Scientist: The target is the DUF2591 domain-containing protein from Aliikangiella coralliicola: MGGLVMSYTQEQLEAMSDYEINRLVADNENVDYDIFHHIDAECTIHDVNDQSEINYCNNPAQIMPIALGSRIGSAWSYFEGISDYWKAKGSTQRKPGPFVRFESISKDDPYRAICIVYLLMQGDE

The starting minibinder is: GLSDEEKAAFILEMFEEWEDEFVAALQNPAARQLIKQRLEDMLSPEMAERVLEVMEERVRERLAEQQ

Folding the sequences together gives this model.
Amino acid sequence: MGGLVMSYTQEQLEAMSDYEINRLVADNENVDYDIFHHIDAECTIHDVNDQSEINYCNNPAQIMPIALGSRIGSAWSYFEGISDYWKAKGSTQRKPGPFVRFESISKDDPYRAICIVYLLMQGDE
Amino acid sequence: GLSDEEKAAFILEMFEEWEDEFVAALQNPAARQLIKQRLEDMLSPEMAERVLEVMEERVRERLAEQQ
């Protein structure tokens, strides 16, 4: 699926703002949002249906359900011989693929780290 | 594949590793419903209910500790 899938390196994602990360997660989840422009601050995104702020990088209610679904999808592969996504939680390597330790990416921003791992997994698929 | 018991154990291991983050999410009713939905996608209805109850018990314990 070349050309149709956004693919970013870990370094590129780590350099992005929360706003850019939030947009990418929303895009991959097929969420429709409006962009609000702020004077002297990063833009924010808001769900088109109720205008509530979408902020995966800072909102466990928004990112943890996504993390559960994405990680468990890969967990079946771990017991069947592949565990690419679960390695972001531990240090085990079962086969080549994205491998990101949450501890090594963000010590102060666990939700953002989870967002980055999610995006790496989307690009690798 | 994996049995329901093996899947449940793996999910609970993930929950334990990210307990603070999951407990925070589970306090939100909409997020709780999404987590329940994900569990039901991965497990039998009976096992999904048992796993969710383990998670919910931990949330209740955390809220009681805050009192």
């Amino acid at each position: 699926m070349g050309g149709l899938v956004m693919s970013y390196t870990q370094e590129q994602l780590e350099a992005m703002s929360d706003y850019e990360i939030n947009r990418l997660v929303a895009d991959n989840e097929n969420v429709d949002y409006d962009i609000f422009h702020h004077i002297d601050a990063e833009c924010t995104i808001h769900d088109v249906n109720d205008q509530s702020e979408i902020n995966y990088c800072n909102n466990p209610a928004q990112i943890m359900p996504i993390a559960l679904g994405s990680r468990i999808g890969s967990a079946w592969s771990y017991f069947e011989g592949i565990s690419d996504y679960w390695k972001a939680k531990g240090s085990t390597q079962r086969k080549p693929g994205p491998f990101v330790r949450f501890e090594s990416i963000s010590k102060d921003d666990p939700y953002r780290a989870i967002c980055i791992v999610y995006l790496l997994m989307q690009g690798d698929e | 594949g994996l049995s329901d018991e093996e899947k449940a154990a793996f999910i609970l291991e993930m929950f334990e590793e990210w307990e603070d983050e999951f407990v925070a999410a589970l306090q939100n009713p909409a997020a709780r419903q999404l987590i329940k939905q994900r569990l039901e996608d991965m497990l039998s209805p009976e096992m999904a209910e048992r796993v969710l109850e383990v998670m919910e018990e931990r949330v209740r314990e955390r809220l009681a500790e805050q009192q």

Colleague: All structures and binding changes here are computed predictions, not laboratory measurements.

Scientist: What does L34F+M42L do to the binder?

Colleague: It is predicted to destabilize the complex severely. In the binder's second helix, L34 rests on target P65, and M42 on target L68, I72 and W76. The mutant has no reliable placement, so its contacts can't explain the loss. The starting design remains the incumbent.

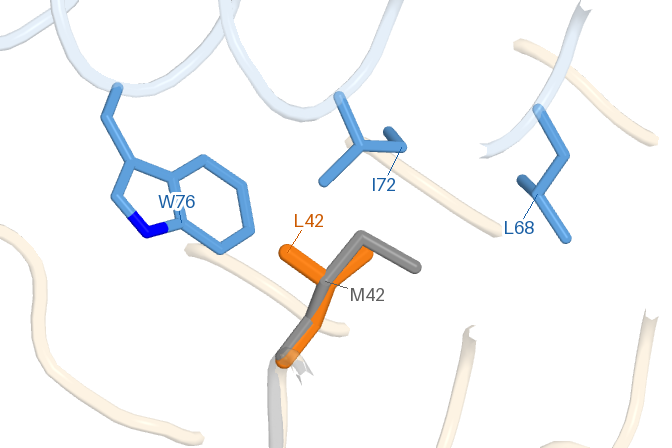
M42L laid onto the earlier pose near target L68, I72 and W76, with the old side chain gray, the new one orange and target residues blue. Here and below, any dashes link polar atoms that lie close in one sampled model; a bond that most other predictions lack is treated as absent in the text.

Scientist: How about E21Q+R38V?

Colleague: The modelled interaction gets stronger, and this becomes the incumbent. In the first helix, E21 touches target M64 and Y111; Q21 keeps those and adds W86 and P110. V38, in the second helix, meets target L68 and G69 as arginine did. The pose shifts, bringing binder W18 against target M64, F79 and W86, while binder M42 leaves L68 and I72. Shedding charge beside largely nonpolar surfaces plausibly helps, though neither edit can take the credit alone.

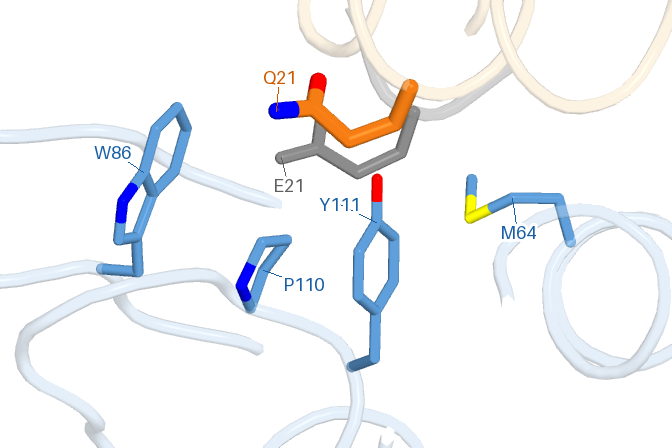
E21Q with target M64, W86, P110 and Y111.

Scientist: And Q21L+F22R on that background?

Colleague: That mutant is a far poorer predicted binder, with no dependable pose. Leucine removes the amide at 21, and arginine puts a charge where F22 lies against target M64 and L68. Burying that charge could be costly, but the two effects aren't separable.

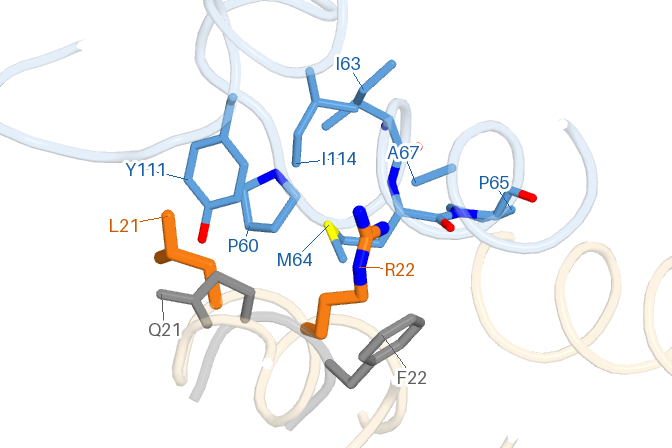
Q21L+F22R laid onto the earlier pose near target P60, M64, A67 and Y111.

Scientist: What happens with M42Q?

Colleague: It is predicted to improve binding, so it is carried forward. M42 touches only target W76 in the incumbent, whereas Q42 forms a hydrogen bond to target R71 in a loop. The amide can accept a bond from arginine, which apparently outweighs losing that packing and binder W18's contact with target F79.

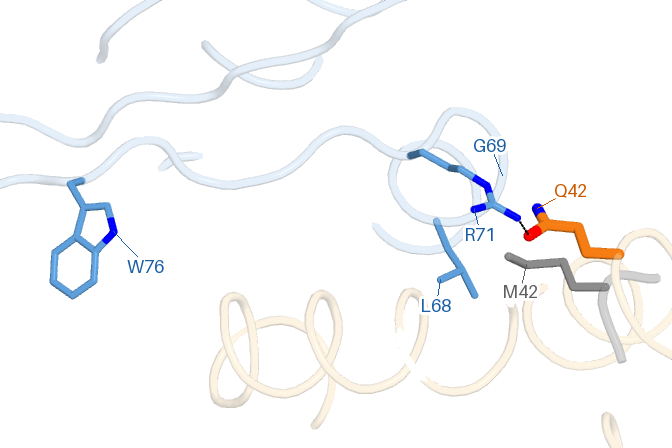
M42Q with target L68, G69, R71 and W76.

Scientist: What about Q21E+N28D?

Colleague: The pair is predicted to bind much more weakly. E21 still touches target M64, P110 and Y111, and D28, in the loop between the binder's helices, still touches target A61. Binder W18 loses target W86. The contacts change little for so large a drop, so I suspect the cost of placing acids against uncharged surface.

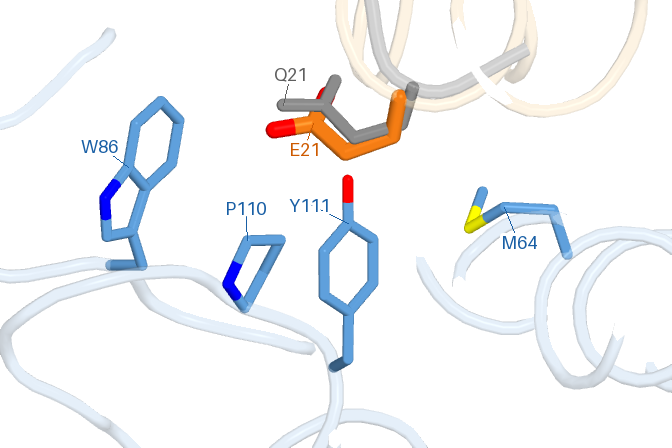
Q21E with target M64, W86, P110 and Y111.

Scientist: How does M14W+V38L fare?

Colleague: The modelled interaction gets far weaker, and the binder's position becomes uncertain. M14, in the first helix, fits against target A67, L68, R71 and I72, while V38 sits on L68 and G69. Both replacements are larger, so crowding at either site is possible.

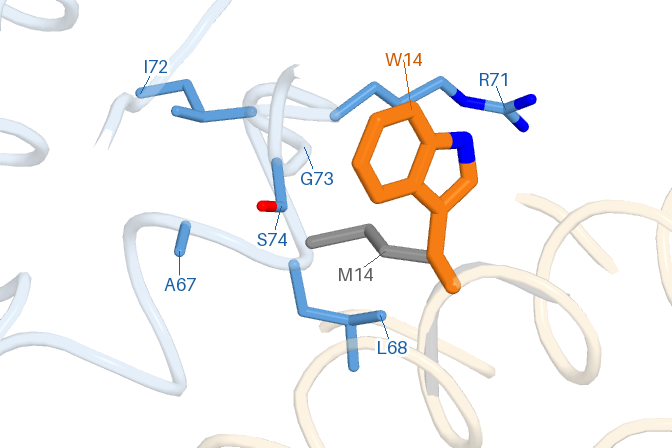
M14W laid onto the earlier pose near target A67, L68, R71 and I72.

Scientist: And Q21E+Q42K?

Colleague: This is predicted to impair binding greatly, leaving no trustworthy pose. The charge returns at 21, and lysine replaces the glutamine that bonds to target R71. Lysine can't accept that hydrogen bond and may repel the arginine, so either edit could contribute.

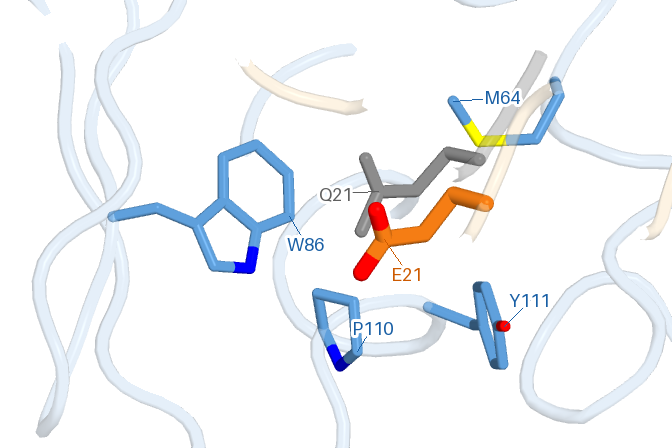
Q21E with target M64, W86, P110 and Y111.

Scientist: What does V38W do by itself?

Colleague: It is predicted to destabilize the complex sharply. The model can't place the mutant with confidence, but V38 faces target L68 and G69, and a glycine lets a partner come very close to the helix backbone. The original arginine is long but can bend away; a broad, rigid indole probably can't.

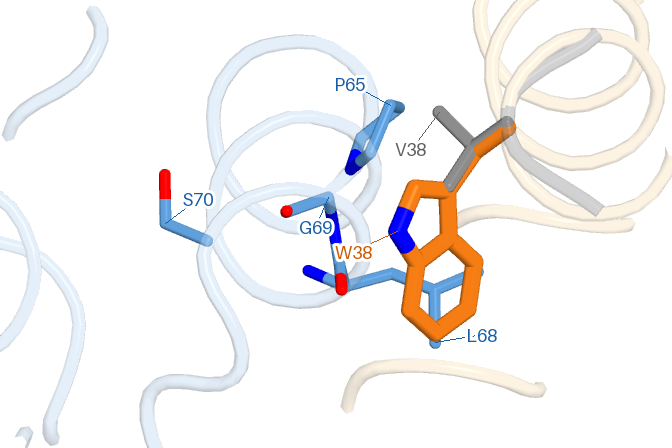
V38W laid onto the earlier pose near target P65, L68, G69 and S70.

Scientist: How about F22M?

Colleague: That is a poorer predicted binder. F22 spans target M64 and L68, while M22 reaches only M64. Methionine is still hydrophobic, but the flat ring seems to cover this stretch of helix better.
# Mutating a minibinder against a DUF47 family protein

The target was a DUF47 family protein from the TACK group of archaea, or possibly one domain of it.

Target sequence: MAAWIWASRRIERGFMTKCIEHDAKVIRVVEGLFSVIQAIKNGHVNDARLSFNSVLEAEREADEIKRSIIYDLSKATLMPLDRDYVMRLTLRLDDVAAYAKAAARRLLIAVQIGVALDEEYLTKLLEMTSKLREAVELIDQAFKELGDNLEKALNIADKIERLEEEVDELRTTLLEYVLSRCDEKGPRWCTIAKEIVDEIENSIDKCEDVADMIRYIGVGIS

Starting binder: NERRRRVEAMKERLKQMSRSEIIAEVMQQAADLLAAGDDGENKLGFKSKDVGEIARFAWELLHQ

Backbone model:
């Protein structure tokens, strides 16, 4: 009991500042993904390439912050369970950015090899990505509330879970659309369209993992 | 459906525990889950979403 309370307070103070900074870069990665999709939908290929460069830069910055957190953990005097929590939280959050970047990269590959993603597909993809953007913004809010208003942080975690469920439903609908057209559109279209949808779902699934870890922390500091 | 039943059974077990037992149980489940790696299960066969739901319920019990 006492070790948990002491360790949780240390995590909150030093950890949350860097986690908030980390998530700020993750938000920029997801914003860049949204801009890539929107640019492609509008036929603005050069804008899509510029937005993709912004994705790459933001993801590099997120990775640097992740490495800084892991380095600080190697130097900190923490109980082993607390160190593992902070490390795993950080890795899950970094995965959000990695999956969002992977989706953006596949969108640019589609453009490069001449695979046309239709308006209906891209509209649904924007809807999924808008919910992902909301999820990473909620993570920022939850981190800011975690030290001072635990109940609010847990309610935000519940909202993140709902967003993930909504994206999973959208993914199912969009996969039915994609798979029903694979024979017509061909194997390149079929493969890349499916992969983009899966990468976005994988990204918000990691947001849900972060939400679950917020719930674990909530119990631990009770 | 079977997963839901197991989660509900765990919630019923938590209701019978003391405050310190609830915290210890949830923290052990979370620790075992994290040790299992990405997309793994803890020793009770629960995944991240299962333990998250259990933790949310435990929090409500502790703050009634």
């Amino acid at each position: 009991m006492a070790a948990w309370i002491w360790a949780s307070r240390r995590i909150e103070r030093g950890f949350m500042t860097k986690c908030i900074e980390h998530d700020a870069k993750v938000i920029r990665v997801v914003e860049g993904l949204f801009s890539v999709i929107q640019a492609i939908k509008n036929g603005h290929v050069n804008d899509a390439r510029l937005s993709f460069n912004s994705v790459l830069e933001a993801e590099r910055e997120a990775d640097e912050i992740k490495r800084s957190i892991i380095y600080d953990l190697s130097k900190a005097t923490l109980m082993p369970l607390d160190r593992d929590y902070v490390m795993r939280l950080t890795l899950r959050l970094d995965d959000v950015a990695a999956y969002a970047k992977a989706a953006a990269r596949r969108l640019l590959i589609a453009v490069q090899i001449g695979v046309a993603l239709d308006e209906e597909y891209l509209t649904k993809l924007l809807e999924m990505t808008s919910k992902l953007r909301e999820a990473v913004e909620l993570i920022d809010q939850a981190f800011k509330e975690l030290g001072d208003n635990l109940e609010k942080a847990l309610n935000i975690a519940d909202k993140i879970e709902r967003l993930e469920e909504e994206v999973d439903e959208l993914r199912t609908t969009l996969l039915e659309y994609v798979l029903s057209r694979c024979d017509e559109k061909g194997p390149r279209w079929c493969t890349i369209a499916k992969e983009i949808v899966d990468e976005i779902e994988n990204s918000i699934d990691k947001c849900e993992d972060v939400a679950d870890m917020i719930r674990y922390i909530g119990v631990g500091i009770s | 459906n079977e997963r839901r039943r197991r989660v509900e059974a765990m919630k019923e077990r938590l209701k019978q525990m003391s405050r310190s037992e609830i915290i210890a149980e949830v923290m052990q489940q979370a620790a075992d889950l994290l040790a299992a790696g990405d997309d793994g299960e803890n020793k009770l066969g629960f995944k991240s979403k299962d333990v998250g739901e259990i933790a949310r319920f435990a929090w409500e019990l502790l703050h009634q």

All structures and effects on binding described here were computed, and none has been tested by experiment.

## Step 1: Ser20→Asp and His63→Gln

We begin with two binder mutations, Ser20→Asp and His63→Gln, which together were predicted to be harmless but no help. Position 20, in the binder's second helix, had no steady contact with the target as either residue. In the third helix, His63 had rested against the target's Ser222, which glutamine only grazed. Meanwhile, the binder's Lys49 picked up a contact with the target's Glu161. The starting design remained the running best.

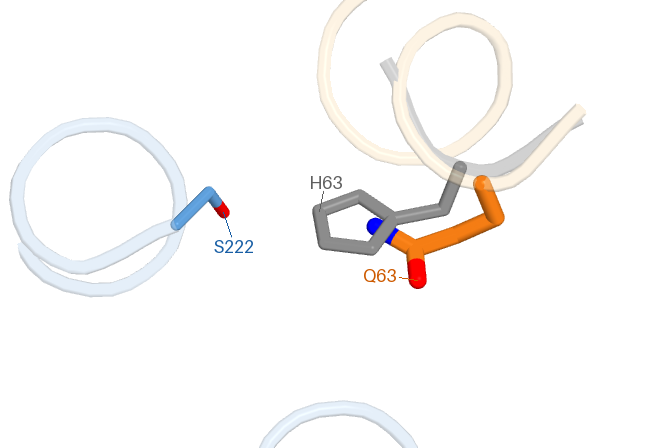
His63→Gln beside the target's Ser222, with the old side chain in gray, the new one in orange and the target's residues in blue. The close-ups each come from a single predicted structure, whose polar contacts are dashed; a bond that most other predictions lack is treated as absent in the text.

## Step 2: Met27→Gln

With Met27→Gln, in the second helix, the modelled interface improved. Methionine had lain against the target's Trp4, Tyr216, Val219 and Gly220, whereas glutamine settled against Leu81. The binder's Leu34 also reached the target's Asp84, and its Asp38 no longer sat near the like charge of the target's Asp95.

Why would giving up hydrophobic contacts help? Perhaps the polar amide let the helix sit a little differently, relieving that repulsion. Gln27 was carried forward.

☆ ☆ ☆ ☆ ☆

What you are asked to do |
Look above for the line containing "Scientist: How about E21Q+R38V?", then copy exactly from it through the line containing "Scientist: What happens with M42Q?", keeping both and leaving out pictures. Add nothing else.

Solution to this problem |
Scientist: How about E21Q+R38V?

Colleague: The modelled interaction gets stronger, and this becomes the incumbent. In the first helix, E21 touches target M64 and Y111; Q21 keeps those and adds W86 and P110. V38, in the second helix, meets target L68 and G69 as arginine did. The pose shifts, bringing binder W18 against target M64, F79 and W86, while binder M42 leaves L68 and I72. Shedding charge beside largely nonpolar surfaces plausibly helps, though neither edit can take the credit alone.

E21Q with target M64, W86, P110 and Y111.

Scientist: And Q21L+F22R on that background?

Colleague: That mutant is a far poorer predicted binder, with no dependable pose. Leucine removes the amide at 21, and arginine puts a charge where F22 lies against target M64 and L68. Burying that charge could be costly, but the two effects aren't separable.

Q21L+F22R laid onto the earlier pose near target P60, M64, A67 and Y111.

Scientist: What happens with M42Q?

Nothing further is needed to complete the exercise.